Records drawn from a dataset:
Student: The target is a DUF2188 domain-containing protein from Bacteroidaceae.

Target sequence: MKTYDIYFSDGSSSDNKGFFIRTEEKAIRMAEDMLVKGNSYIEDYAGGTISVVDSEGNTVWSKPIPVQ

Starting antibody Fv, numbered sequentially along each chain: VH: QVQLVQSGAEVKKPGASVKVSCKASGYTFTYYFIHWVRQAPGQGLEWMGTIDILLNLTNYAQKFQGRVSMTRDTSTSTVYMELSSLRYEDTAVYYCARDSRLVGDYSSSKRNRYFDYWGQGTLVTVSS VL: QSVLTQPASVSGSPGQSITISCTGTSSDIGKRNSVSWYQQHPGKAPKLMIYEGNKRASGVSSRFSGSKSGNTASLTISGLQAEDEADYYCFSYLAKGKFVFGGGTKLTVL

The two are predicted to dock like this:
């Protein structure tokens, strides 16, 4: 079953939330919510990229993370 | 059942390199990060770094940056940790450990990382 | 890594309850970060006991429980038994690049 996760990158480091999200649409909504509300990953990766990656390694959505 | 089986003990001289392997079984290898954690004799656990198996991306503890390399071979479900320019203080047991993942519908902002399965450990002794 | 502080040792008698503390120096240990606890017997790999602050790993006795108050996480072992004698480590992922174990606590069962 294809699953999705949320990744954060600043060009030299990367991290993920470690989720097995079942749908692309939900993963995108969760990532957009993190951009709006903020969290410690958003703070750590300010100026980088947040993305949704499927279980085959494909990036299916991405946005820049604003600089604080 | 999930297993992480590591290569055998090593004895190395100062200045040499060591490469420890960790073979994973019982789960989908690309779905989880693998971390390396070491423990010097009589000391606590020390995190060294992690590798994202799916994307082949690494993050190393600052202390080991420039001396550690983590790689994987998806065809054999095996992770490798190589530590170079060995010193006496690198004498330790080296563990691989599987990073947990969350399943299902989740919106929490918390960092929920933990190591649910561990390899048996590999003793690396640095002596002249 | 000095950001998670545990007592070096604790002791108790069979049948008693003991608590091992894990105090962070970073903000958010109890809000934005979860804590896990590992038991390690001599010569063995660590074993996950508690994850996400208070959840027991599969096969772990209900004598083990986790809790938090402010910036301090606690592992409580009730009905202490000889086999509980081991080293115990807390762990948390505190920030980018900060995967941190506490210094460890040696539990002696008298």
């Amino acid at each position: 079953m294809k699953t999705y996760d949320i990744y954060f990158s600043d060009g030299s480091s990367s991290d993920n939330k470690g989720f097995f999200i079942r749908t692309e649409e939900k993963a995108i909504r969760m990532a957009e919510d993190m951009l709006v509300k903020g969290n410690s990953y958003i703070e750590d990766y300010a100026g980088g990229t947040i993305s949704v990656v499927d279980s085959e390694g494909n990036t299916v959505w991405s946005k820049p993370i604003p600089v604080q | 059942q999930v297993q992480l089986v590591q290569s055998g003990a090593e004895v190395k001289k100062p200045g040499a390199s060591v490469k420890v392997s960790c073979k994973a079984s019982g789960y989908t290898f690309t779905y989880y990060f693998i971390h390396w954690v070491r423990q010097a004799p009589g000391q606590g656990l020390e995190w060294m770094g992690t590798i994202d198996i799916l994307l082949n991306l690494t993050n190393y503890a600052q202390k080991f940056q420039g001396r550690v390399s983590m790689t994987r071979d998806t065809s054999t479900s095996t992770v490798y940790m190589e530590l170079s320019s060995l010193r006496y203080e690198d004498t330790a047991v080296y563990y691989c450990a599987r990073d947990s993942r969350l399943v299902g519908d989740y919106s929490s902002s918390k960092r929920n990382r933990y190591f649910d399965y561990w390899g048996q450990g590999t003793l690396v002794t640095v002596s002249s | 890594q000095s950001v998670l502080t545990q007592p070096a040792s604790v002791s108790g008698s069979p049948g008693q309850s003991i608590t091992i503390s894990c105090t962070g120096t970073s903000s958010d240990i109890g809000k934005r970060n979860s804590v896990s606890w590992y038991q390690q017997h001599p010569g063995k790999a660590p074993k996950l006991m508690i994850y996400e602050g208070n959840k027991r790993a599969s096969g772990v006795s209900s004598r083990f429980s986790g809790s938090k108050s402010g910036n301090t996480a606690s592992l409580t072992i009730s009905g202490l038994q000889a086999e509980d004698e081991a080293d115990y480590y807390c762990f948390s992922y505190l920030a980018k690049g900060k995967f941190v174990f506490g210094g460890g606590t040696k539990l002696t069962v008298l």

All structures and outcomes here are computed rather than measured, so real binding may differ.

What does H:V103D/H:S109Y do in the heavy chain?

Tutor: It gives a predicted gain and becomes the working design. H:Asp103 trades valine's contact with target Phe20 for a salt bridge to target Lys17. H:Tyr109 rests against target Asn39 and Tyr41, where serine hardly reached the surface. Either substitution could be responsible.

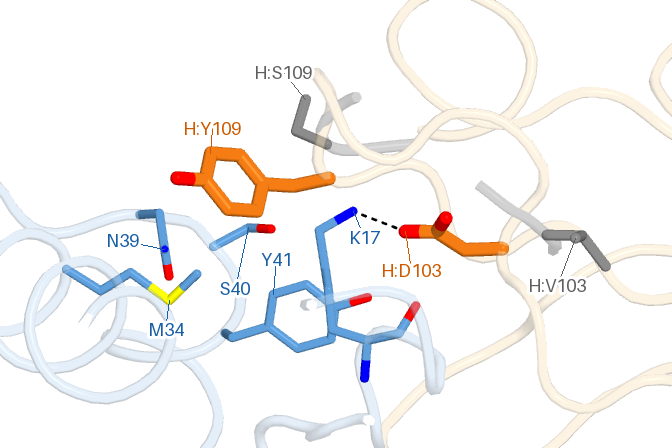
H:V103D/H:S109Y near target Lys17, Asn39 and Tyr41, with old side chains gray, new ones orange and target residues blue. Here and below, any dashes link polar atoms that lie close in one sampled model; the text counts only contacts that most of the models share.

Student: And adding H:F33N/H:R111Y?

▸ Activity
Please set down again, word for word, only the lines from the start of the entries through the line with "The two are", both ends included.

▸ Exercise solution
Student: The target is a DUF2188 domain-containing protein from Bacteroidaceae.

Target sequence: MKTYDIYFSDGSSSDNKGFFIRTEEKAIRMAEDMLVKGNSYIEDYAGGTISVVDSEGNTVWSKPIPVQ

Starting antibody Fv, numbered sequentially along each chain: VH: QVQLVQSGAEVKKPGASVKVSCKASGYTFTYYFIHWVRQAPGQGLEWMGTIDILLNLTNYAQKFQGRVSMTRDTSTSTVYMELSSLRYEDTAVYYCARDSRLVGDYSSSKRNRYFDYWGQGTLVTVSS VL: QSVLTQPASVSGSPGQSITISCTGTSSDIGKRNSVSWYQQHPGKAPKLMIYEGNKRASGVSSRFSGSKSGNTASLTISGLQAEDEADYYCFSYLAKGKFVFGGGTKLTVL

The two are predicted to dock like this:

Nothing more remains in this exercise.